Deploying an on-premise Instance of ChatGPT, does it worth it?
There are a number of potential use cases for language models like ChatGPT in closed industrial environments. Here are a few examples:
- Quality control: AI language models can be trained to identify patterns and anomalies in manufacturing data, helping to identify quality control issues before they become major problems. For example, an AI language model could analyze sensor data from a production line and flag any instances where a particular product is outside of expected tolerances.
- Predictive maintenance: By analyzing historical sensor data and other inputs, AI language models can help predict when machinery is likely to fail or require maintenance, enabling proactive maintenance and reducing downtime. This can be especially useful in environments where equipment failure can be costly or dangerous.
- Natural language processing: Language models like ChatGPT can be used to analyze and understand natural language text data, such as maintenance reports or customer feedback. This can help identify trends and insights that might be difficult to detect manually, and can help inform decision-making.
- Knowledge management: In large industrial organizations, it can be challenging to manage and organize knowledge effectively. AI language models can be used to automatically classify and tag documents, making it easier to search and retrieve information. They can also be used to create virtual assistants or chatbots that can help employees find the information they need more quickly and easily.

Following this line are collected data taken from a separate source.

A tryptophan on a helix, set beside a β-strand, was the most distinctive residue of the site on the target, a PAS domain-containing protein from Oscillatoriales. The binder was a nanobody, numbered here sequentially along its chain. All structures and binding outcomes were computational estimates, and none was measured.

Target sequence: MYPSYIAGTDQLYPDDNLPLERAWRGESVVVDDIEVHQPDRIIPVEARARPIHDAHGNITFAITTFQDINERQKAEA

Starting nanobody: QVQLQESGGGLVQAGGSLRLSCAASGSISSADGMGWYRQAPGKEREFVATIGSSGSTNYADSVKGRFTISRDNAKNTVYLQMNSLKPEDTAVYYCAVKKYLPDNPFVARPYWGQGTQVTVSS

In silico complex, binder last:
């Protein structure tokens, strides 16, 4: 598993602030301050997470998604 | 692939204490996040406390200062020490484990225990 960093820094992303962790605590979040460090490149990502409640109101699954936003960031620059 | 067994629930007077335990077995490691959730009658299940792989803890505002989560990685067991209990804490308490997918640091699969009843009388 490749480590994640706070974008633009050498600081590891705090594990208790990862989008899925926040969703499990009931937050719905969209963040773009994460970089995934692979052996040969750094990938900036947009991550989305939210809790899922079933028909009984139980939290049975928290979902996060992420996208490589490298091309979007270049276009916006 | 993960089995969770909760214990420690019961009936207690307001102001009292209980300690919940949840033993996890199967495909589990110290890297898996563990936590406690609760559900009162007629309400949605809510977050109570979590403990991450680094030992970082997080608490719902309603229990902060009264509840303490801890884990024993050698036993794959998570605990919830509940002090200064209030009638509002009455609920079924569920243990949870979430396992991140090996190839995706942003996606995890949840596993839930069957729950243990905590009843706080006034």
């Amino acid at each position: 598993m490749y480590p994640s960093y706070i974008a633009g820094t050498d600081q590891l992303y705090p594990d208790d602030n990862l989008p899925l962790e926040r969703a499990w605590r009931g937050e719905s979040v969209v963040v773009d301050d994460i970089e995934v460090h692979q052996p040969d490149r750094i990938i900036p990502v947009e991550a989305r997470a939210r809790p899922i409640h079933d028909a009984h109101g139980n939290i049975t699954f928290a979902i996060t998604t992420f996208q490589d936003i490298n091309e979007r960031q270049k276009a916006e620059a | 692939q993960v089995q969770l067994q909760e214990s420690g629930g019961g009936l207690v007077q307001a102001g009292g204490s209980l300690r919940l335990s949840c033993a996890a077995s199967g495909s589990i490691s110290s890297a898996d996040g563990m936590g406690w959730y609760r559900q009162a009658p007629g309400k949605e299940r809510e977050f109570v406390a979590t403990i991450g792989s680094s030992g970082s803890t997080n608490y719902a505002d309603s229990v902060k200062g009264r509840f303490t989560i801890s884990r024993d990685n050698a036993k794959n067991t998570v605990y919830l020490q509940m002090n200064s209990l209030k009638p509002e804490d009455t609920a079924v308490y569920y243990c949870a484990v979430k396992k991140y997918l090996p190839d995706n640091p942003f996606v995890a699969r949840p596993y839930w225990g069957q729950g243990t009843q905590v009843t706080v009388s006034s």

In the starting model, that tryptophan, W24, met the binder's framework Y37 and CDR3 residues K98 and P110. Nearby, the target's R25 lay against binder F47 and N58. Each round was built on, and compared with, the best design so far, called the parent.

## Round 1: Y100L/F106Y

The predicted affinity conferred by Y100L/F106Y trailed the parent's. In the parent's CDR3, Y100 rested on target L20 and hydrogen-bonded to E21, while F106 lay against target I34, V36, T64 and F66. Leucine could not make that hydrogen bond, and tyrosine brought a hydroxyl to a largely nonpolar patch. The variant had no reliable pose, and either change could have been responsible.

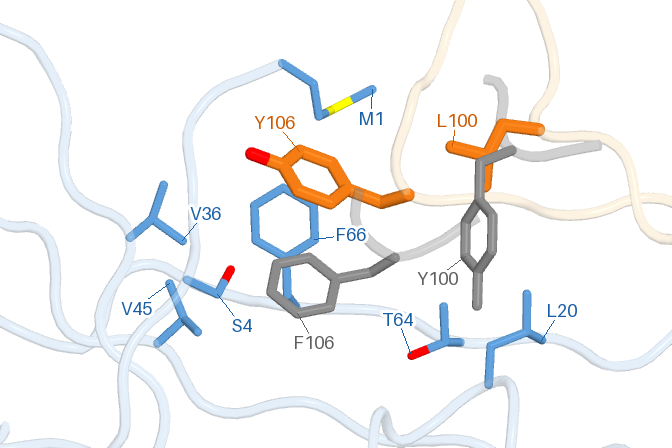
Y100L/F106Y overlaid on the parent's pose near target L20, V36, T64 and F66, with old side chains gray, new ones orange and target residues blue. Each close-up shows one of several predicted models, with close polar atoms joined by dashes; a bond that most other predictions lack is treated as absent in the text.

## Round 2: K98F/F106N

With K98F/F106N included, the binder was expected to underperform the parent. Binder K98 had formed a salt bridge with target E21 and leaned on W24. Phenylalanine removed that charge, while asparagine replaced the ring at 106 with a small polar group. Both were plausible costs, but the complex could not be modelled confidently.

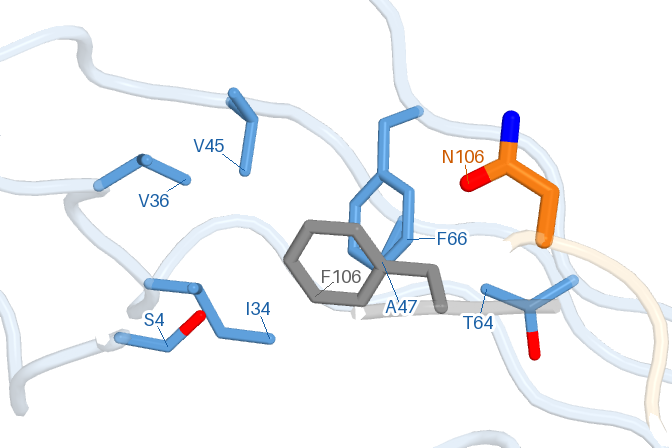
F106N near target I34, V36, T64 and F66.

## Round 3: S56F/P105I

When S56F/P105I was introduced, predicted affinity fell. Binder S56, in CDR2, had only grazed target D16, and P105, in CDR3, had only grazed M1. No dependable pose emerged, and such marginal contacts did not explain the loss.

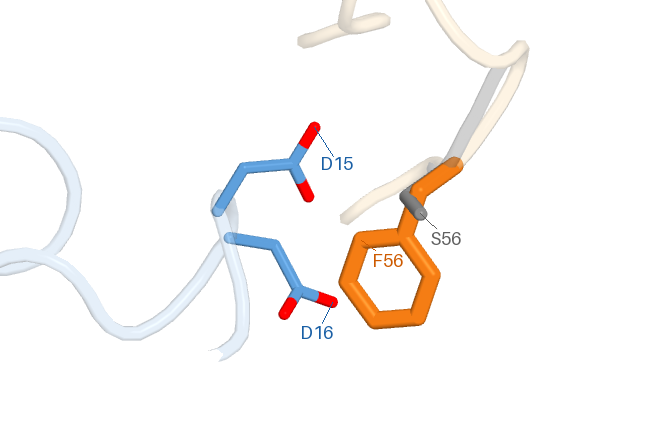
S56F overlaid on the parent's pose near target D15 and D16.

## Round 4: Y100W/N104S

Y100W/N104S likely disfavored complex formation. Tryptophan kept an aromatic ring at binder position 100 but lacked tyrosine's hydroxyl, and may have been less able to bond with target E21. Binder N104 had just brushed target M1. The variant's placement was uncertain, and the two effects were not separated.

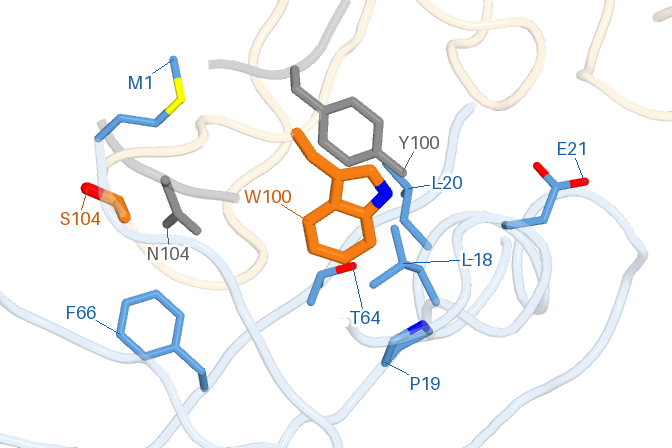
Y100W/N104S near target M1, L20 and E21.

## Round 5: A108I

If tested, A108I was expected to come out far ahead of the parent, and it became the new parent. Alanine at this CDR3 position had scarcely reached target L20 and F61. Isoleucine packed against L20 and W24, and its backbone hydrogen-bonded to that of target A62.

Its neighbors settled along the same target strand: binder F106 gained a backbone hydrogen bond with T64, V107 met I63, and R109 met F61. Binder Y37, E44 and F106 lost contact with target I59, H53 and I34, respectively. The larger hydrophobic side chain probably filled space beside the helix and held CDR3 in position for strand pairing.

- Speech recognition: In noisy or challenging environments, such as manufacturing floors or construction sites, it can be difficult to communicate effectively. AI language models can be used to improve speech recognition, enabling more accurate voice commands and reducing the need for manual input.
Running a standalone instance of ChatGPT:
The minimum requirements for running ChatGPT or any large language model in a closed environment would depend on a number of factors, including the size of the model, the amount of data being processed, and the specific use case. However, in general, you would need:
- Hardware: Running a large language model like ChatGPT requires significant computational resources, so you would need a powerful server or cluster of servers to support it. This might include GPUs or other specialized hardware to accelerate training and inference.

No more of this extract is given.